對于西安凱星電子科技有限公司(以下簡稱“西安凱星”)、上海桑銳電子科技有限公司(以下簡稱“上海桑銳”)、 杭州家和智能控制有限公司(以下簡稱“杭州家和”)來說,他們的“羅馬”是“智能抄表”領域。三家公司,通過兩種不同的技術,目的都是為達到一定準確率和規模性的電表、水表等儀器的智能抄表功能,不過尋找到“羅馬”的路線卻各有不同。好在智能抄表的序幕剛剛開啟,巧合與不同的背后,盛宴即將開始。
西安凱星電子科技有限公司創始人 趙新正
杭州家和智能控制有限公司創始人 方正平
上海桑銳電子科技有限公司創始人 聶光義
電力載波:正規軍?
最早進入智能抄表領域的是西安凱星。1999年時,已有人提出利用低壓電力載波技術將老式電表替代為智能表,這種不再需要鑿墻、搭線和派專人敲門讀表的想法聽起來很美,卻在技術上卡殼了。
在國企研究通信的趙新正聽朋友說起低壓電力載波通信,第一反應是,這件事不僅神奇,而且未來肯定有好的前景。再往下聽,他發現市場中所有公司都被困在所謂的“實時性與抗干擾性”這個難點上,曾經獨立搞定過國家重點“七·五”科研項目的趙新正沒多想,便認為這件事值得嘗試。

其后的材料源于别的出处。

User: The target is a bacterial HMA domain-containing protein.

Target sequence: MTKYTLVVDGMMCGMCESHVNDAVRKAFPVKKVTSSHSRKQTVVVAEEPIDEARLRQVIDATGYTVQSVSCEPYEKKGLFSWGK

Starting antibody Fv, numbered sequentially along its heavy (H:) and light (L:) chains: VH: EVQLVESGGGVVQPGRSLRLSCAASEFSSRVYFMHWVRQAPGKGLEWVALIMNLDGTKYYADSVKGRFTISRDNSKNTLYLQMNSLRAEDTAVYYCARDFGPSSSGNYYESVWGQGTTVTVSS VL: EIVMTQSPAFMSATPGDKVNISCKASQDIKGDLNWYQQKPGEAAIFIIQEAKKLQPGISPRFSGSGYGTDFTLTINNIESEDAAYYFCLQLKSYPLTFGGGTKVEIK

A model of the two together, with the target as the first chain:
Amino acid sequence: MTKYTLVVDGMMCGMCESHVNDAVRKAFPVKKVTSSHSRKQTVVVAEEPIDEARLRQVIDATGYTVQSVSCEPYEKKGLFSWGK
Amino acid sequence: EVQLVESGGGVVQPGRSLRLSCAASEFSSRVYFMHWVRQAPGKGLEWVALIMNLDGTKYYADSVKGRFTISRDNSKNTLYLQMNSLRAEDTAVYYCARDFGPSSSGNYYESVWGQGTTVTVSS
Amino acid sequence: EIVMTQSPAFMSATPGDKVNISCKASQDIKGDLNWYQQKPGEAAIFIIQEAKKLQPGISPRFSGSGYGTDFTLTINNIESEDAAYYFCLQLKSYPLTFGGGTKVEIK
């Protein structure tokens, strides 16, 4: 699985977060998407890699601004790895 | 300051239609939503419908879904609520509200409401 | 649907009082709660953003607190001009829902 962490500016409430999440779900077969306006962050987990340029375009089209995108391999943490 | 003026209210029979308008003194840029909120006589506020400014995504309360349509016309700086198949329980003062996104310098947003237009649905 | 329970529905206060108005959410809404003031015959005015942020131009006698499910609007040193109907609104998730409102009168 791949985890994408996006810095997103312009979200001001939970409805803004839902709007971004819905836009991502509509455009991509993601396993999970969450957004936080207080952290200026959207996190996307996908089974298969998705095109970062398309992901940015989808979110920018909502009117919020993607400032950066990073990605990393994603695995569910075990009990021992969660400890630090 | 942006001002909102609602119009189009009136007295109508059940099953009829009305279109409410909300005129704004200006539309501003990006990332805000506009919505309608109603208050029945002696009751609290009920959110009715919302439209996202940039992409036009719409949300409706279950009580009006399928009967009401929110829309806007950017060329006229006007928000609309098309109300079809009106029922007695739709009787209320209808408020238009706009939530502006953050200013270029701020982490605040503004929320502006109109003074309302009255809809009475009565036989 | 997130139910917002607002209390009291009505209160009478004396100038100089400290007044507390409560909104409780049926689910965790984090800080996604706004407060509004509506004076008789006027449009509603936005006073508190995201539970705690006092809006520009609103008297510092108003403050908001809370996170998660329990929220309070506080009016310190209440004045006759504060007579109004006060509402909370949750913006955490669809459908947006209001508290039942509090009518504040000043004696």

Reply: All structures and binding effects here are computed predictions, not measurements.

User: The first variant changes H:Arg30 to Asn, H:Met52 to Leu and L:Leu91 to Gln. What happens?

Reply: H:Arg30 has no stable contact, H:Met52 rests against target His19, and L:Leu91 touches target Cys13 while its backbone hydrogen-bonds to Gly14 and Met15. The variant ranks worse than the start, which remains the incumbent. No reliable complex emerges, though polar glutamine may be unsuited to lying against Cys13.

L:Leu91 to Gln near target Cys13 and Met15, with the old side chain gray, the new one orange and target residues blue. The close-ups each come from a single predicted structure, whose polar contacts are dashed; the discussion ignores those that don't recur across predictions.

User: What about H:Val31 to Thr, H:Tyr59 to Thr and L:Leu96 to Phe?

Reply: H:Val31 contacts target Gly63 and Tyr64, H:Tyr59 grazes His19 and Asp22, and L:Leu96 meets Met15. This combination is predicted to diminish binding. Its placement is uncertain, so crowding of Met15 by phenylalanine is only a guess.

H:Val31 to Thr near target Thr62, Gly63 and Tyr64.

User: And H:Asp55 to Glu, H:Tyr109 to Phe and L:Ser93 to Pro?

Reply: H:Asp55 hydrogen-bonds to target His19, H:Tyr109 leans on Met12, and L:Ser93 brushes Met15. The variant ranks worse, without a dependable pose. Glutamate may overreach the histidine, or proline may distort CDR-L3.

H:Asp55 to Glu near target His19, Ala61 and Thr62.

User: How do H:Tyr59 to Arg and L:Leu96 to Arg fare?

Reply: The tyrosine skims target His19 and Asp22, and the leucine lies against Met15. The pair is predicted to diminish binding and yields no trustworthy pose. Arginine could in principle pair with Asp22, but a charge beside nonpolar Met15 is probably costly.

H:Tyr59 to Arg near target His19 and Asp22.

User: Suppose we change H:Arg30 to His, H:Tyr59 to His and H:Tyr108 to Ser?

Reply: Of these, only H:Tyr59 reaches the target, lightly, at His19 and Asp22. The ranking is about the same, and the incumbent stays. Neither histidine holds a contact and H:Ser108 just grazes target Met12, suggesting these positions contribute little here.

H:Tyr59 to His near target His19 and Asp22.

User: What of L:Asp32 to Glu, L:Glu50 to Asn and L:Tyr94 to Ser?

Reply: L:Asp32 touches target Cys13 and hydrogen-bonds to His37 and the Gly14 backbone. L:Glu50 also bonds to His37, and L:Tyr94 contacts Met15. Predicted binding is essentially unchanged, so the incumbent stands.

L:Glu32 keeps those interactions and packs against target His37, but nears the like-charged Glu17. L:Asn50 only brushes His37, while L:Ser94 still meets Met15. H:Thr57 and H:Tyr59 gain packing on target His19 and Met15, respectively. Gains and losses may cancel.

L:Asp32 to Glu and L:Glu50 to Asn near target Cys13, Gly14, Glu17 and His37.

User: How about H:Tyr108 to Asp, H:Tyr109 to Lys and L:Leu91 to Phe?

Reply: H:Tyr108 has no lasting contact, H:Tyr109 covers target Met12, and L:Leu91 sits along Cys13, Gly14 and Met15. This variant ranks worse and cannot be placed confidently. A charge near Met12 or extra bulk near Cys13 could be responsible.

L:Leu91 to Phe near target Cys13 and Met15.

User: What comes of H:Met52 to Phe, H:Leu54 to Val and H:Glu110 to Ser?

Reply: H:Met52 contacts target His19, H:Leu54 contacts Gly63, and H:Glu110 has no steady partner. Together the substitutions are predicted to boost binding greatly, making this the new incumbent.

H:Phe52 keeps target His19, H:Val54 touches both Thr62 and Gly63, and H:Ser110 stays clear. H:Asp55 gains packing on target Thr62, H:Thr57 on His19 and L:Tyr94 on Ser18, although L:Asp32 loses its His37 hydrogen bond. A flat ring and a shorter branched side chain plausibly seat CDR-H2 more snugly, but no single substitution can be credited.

如今看來,沒經過商業審視的他歪打正著,因為這個市場巨大且富有魅力:把老式表換成智能表后,最淺顯來說,能夠解決人工抄讀不準的問題,避免了假借入戶抄表之名搶劫的發生;再者,想要搭線裝表,要么在施工前預埋線,要么把已有的建筑物進行改造,布線、防止線的腐蝕、故障點排查都得經過一番折騰;而最誘人之處在于與節能減排概念的呼應。要節能就先要知道耗能情況,電、氣、熱、水四種表的智能化不僅能夠迅速得到耗能數字,還可以進而進行節能控制,最終實現階梯式計費、分戶計量。由于要改造的大部分是智能電表,人們自然而然想到現成的電網與電力載波技術,借助“電網”這張全球最大、覆蓋面最廣的網絡,凡是能夠通電的地方都可以實現信息傳輸,而且這張網的資源還是免費的。從這點來看,智能抄表沒理由不成為必然趨勢。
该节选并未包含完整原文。